Let me say a few words in general terms about 6©. So far as the input from Professor Southall was concerned and this is really in practical terms the input to Detective Inspector Gardner that found its way to the Crown Prosecution Service Headquarters and you know that from Mr Blomeley, the Senior Crown Prosecutor, that Professor Southall's information was both helpful and welcome. And you will be mindful of some observations made by Professor David about that, but do not lose sight of the fact that Mr Blomeley was the person responsible for the investigation, the prosecution and the presentation and carriage of the appeal of Sally Clark and, in that sense, would be expected to have something of a bird's eye view at that time, never mind now, but at that time of whether or not Professor Southall's input was helpful or welcome.
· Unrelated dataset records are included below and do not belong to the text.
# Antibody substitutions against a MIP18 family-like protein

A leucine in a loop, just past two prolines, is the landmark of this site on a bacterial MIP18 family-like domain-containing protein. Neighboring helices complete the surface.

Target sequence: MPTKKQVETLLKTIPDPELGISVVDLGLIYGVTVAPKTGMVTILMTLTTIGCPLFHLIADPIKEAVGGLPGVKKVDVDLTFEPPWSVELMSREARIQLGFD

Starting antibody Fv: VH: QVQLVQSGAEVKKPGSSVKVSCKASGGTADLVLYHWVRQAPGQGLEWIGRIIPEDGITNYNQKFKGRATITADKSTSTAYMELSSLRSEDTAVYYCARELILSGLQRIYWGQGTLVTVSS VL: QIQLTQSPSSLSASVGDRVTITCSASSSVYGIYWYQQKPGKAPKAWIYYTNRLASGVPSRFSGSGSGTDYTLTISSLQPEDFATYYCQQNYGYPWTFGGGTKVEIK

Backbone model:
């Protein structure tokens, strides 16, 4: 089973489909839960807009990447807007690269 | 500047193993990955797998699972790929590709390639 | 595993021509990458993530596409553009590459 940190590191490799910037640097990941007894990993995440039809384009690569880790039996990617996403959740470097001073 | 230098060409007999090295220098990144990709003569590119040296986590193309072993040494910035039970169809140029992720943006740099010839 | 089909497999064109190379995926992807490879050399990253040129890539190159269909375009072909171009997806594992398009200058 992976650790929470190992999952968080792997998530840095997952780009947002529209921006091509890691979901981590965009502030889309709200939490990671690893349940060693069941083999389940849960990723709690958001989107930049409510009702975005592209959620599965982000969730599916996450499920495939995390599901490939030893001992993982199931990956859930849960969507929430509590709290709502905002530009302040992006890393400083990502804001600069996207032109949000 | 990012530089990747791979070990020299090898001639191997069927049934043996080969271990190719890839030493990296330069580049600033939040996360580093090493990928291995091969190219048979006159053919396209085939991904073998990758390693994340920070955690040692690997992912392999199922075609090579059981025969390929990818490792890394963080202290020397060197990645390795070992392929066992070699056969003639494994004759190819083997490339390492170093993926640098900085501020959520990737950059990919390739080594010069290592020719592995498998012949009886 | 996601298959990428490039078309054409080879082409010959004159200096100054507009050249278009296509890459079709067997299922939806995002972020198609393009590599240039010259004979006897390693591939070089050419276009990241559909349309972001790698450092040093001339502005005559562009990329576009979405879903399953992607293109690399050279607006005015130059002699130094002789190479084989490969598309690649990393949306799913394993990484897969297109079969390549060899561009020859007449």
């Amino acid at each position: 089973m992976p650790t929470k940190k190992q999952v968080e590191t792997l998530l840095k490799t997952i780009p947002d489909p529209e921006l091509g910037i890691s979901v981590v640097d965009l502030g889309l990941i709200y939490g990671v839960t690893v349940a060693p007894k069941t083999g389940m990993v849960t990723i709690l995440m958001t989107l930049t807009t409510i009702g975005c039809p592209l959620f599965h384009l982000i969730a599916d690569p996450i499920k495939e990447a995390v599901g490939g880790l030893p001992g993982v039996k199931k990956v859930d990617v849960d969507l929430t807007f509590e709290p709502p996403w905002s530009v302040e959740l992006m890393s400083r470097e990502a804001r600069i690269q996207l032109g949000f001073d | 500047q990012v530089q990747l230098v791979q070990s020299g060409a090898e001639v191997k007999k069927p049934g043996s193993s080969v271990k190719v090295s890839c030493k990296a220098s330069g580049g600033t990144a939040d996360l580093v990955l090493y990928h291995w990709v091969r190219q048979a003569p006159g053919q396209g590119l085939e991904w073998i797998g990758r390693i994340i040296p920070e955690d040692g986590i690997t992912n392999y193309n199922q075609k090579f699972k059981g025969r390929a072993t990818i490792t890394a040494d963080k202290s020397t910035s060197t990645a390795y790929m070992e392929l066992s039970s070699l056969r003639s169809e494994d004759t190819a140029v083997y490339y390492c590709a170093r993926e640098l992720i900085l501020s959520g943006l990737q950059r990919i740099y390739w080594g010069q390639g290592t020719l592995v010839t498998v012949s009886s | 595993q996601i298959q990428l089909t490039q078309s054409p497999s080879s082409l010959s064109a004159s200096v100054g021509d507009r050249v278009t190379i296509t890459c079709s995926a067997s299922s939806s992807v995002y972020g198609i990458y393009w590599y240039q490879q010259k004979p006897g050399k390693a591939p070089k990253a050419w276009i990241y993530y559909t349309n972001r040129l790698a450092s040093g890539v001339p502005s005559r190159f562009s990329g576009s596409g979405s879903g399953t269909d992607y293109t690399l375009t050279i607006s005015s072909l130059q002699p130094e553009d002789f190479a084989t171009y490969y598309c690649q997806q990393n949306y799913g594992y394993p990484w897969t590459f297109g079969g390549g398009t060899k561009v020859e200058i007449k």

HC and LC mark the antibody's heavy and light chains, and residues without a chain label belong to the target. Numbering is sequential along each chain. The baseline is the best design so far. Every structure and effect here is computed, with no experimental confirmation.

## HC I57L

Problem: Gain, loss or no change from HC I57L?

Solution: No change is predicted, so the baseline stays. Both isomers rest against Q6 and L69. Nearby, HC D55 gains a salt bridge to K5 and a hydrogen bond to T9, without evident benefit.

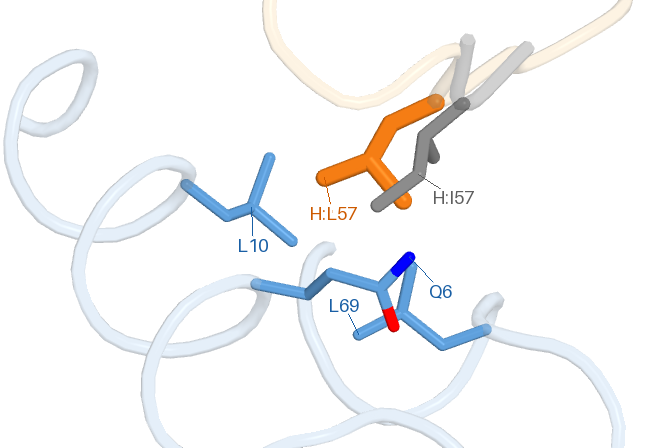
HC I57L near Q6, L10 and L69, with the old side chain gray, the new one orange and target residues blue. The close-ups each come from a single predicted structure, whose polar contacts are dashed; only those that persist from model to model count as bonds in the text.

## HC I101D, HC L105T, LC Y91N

And that, we say, also can be said to be just a neat vignette of the flipside of what the public interest is.
I have already said that Professor Southall was motivated by the safety of Child A, and once again I refer to the memorandum of Mr Gardner on 2 June and it is there for you to see, and that he at all times acted honestly. He was completely open about his professional involvement. And, sir, when you take all those factors into account, bearing in mind that you are concerned here solely with going to the Police and Professor Southall's parallel involvement with Dr Chipping, you should find that Head 6(a), (b) and © are not made out.
Sir, I note the time and I am not going to finish tonight.
THE CHAIRMAN: I mean, if this is a natural break
MR COONAN: It is.
THE CHAIRMAN: then that would probably be an appropriate time.
MR COONAN: Yes, thank you.
THE CHAIRMAN: Provided you are content to do that?
MR COONAN: Yes, I am. Thank you.
THE CHAIRMAN: Yes, right. Well, then we will stop now. My only question is whether, to make sure that we get through this tomorrow, we should start at 9 o'clock tomorrow morning?
MR COONAN: Certainly, sir.
MR TYSON: I was just rising to my feet to suggest that very thing.
MR COONAN: Yes.
THE CHAIRMAN: Yes. I think it is absolutely essential that we get through this next part tomorrow.
MR COONAN: I entirely agree, yes.
THE CHAIRMAN: And, therefore, with everyone's agreement we will start at 9 o'clock. Thank you.